Analysts Discuss Meta, Palo Alto, and Truist Financial on CNBC
- Truist Financial Corporation reported third-quarter earnings of 97 cents per share, surpassing analyst expectations.
- Meta Platforms announced department-specific layoffs affecting WhatsApp, Instagram, and Reality Labs but is engaged in share buybacks and dividends.
- The overall stock performance showed mixed reactions, with Palo Alto and Meta slightly declining, while Truist shares rose post-earnings report.

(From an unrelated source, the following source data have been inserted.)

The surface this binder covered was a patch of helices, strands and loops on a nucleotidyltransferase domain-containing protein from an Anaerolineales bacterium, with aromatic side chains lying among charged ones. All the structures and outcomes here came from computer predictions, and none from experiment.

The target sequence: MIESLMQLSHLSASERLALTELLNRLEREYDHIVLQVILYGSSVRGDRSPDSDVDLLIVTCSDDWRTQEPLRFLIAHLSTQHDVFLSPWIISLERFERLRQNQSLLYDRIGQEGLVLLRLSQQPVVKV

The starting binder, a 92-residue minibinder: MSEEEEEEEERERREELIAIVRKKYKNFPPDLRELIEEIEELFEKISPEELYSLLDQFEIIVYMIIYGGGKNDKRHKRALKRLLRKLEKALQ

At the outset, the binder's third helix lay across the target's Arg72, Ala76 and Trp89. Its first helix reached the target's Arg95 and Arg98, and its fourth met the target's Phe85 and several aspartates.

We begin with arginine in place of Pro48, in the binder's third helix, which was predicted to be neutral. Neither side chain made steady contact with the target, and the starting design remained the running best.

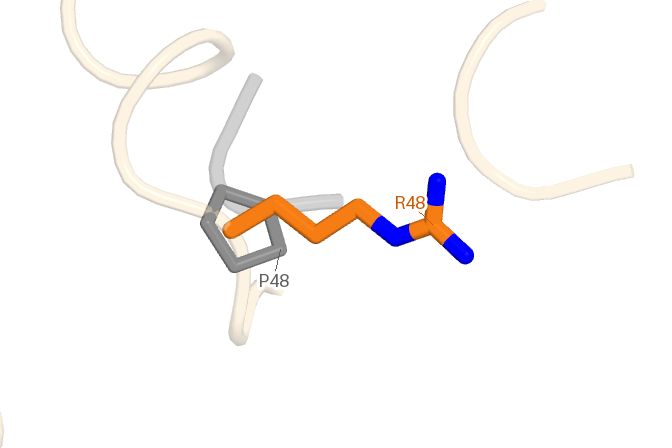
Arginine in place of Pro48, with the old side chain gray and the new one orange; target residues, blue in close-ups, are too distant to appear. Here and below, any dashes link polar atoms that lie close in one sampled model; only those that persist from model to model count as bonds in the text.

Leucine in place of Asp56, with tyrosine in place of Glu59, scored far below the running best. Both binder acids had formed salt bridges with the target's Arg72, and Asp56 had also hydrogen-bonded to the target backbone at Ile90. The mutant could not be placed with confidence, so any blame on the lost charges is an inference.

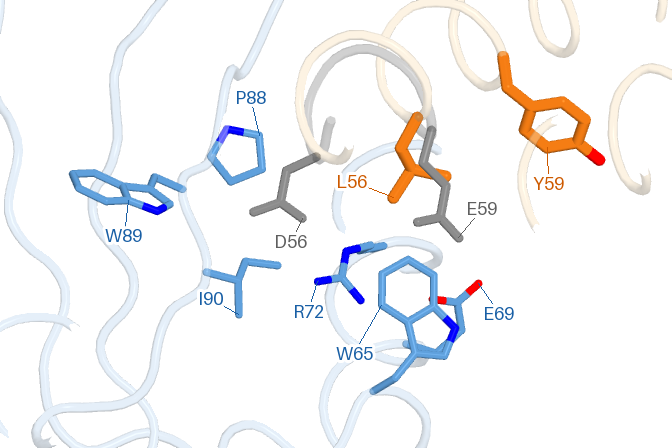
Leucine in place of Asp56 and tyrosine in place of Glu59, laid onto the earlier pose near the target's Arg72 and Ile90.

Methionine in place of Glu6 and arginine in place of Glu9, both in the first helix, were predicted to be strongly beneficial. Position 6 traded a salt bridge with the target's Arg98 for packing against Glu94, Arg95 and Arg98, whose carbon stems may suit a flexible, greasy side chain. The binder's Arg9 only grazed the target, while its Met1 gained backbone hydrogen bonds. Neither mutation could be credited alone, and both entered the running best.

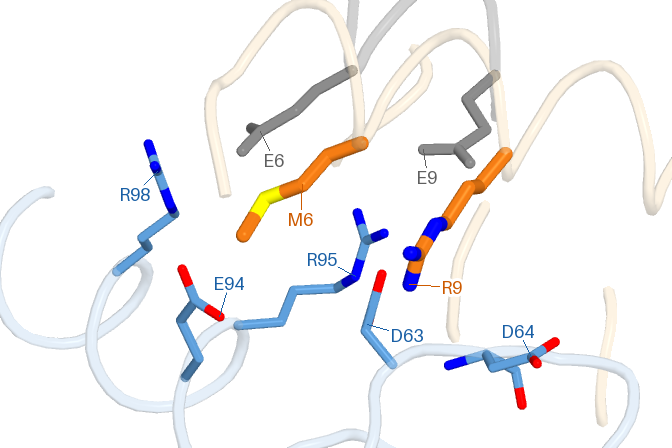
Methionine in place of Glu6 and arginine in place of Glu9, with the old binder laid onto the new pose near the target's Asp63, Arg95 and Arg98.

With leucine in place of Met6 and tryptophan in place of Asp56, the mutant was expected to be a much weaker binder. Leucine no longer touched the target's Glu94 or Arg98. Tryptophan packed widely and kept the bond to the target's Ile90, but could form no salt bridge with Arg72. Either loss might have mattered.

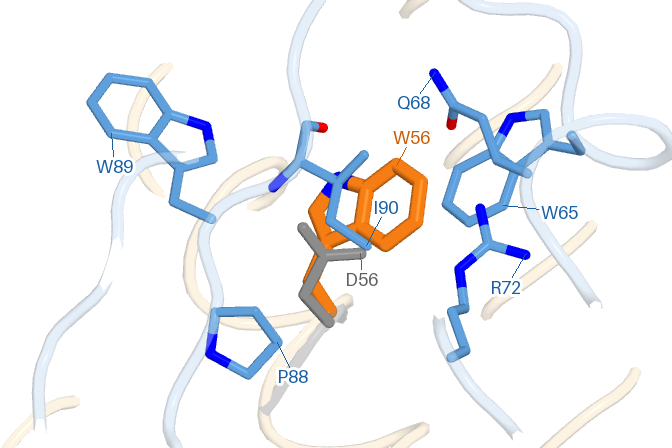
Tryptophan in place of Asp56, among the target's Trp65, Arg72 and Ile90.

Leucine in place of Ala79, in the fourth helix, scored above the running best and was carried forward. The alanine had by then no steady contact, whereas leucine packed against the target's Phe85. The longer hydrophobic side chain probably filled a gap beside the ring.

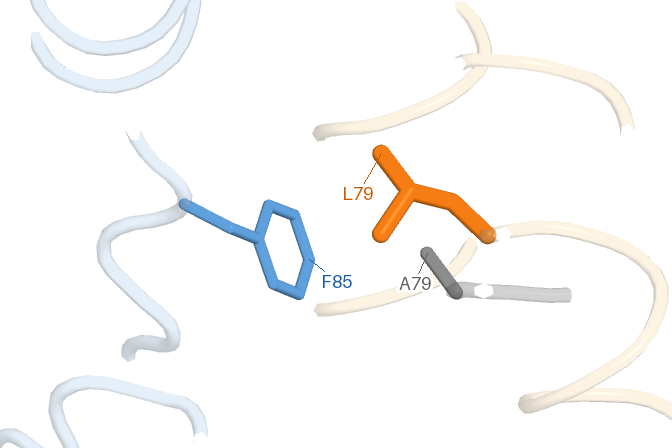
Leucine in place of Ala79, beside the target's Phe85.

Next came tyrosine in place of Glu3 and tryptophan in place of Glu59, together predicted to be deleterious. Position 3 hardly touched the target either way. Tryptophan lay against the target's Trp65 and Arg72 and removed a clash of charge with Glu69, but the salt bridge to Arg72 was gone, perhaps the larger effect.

On October 17, 2024, Truist Financial Corporation announced better-than-expected earnings for the third quarter, reporting a profit of 97 cents per share, surpassing the analyst consensus estimate of 91 cents. This positive outcome was complemented by quarterly sales of $5.14 billion, which also exceeded expectations. In the same context, Mega Platforms, Inc. is reportedly facing smaller, department-specific layoffs as part of internal reorganizations impacting its teams across WhatsApp, Instagram, and Reality Labs. Despite these layoffs, Kevin Simpson from Capital Wealth Planning is optimistic about Meta, expressing confidence ahead of its earnings report. He pointed out that the company is actively buying back shares and paying dividends. Additionally, Jason Snipe of Odyssey Capital Advisors mentioned favorable views toward Palo Alto Networks, highlighting an Overweight rating from Keybanc analyst Eric Heath, who raised his price target for the company from $400 to $435. On the stock performance front, Palo Alto saw a slight decline of 0.4%, closing at $374.83, while Meta also dropped marginally by 0.1% to $576.47. In contrast, Truist Financial's shares gained 1.7%, ending at $43.67 following its strong earnings report. These trends in stock performance illustrate a mixed sentiment within the financial markets regarding these tech and financial companies.